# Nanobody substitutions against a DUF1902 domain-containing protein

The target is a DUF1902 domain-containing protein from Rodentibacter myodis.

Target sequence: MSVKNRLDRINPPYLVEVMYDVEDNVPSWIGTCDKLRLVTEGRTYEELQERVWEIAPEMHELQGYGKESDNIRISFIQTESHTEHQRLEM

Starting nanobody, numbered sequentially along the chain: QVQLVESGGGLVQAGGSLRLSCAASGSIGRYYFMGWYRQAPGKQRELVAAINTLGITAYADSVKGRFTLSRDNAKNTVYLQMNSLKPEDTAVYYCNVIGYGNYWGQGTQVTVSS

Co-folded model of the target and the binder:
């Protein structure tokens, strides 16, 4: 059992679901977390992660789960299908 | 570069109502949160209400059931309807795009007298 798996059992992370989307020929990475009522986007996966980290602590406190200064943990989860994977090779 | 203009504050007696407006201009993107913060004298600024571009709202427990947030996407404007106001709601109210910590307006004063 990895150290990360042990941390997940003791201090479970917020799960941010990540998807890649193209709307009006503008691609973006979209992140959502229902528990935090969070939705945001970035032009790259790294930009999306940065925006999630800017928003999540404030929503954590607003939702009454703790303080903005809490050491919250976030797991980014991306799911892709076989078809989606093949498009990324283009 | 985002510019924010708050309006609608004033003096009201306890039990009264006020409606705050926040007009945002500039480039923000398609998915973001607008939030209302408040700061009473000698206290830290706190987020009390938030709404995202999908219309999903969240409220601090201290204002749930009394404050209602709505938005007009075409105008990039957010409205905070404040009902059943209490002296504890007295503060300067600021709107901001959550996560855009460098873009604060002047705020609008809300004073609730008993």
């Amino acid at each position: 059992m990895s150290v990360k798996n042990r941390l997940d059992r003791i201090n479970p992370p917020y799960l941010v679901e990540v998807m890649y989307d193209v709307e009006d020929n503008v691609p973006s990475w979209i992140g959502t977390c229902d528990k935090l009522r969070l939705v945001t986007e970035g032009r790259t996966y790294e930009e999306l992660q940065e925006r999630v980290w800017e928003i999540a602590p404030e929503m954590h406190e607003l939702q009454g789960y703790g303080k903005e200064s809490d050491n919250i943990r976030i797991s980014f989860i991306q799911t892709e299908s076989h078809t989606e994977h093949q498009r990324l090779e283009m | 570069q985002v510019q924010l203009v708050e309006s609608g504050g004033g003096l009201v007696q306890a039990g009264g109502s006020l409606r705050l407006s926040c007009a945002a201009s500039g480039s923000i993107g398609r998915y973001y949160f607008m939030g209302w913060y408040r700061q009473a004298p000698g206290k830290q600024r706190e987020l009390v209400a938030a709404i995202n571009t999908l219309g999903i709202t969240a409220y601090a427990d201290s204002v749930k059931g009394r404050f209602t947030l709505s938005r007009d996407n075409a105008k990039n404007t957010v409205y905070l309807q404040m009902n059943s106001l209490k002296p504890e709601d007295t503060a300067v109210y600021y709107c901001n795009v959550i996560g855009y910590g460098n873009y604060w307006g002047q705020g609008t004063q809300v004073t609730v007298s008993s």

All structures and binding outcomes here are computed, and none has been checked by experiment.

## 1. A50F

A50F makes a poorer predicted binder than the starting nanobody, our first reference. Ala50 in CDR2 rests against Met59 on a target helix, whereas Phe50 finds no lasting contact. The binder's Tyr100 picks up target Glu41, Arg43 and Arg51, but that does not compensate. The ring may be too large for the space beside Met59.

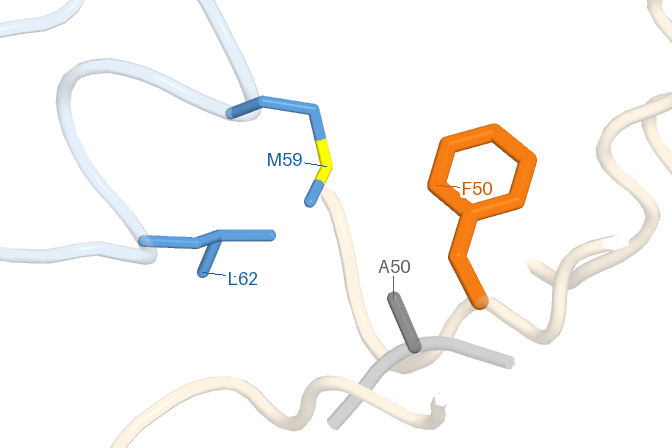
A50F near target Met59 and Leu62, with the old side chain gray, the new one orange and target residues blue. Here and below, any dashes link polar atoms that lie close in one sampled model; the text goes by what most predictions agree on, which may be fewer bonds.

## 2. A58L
* * *
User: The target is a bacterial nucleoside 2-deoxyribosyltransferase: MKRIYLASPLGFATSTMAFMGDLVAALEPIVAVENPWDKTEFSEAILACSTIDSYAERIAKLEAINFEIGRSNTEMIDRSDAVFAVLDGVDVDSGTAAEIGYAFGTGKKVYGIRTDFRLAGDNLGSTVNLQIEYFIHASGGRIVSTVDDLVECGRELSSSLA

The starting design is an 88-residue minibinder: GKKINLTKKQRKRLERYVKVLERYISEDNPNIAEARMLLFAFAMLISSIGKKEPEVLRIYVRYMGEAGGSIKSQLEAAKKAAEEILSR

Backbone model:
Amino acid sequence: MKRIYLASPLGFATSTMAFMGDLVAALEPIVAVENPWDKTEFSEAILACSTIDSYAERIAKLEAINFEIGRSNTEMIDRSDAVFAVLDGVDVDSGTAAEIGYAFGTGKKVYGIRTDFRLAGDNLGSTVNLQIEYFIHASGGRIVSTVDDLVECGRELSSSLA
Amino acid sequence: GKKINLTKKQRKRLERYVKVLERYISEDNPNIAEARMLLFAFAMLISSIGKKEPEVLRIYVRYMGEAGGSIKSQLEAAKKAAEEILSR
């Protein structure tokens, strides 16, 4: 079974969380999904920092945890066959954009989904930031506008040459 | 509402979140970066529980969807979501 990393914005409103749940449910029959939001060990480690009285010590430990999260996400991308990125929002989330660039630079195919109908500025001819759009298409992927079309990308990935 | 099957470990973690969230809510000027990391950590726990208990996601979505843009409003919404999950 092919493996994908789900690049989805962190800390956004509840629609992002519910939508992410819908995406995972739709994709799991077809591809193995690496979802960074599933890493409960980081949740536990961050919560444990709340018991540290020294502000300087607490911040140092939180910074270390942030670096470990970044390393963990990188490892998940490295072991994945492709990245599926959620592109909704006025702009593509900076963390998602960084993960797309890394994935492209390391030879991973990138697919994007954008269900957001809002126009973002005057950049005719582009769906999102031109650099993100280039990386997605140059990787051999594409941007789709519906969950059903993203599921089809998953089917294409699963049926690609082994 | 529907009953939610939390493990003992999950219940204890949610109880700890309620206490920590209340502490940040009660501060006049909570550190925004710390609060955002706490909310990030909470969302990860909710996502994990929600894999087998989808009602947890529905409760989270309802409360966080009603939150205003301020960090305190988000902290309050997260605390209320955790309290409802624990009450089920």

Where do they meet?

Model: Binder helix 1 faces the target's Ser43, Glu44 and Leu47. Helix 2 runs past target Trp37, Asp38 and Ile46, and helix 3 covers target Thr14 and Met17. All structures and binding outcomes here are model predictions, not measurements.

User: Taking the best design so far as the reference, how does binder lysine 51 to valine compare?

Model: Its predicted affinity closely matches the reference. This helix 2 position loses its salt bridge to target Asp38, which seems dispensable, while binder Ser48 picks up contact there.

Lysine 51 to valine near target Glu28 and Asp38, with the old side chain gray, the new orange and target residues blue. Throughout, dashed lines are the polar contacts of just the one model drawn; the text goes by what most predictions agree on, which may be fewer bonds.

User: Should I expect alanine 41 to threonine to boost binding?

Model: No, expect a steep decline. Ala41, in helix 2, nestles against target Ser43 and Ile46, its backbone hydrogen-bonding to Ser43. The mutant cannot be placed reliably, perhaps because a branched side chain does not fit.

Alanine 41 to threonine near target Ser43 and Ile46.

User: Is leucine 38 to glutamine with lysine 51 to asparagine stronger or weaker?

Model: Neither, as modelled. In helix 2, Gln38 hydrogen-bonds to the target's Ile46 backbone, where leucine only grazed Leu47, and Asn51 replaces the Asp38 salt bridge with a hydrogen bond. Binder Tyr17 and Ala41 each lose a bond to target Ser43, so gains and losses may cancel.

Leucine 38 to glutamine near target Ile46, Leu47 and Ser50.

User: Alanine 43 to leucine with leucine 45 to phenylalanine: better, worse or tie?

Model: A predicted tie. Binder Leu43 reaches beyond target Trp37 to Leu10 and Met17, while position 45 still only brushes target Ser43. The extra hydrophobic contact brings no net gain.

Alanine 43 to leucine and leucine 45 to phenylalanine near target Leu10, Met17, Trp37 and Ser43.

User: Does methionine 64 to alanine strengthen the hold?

ACTIVITY: Set down exactly the lines of the data above, beginning with the line that has "# Nanobody substitutions" and ending with the line that has "Co-folded model of", and no others.

RESPONSE TO THE TASK:
# Nanobody substitutions against a DUF1902 domain-containing protein

The target is a DUF1902 domain-containing protein from Rodentibacter myodis.

Target sequence: MSVKNRLDRINPPYLVEVMYDVEDNVPSWIGTCDKLRLVTEGRTYEELQERVWEIAPEMHELQGYGKESDNIRISFIQTESHTEHQRLEM

Starting nanobody, numbered sequentially along the chain: QVQLVESGGGLVQAGGSLRLSCAASGSIGRYYFMGWYRQAPGKQRELVAAINTLGITAYADSVKGRFTLSRDNAKNTVYLQMNSLKPEDTAVYYCNVIGYGNYWGQGTQVTVSS

Co-folded model of the target and the binder:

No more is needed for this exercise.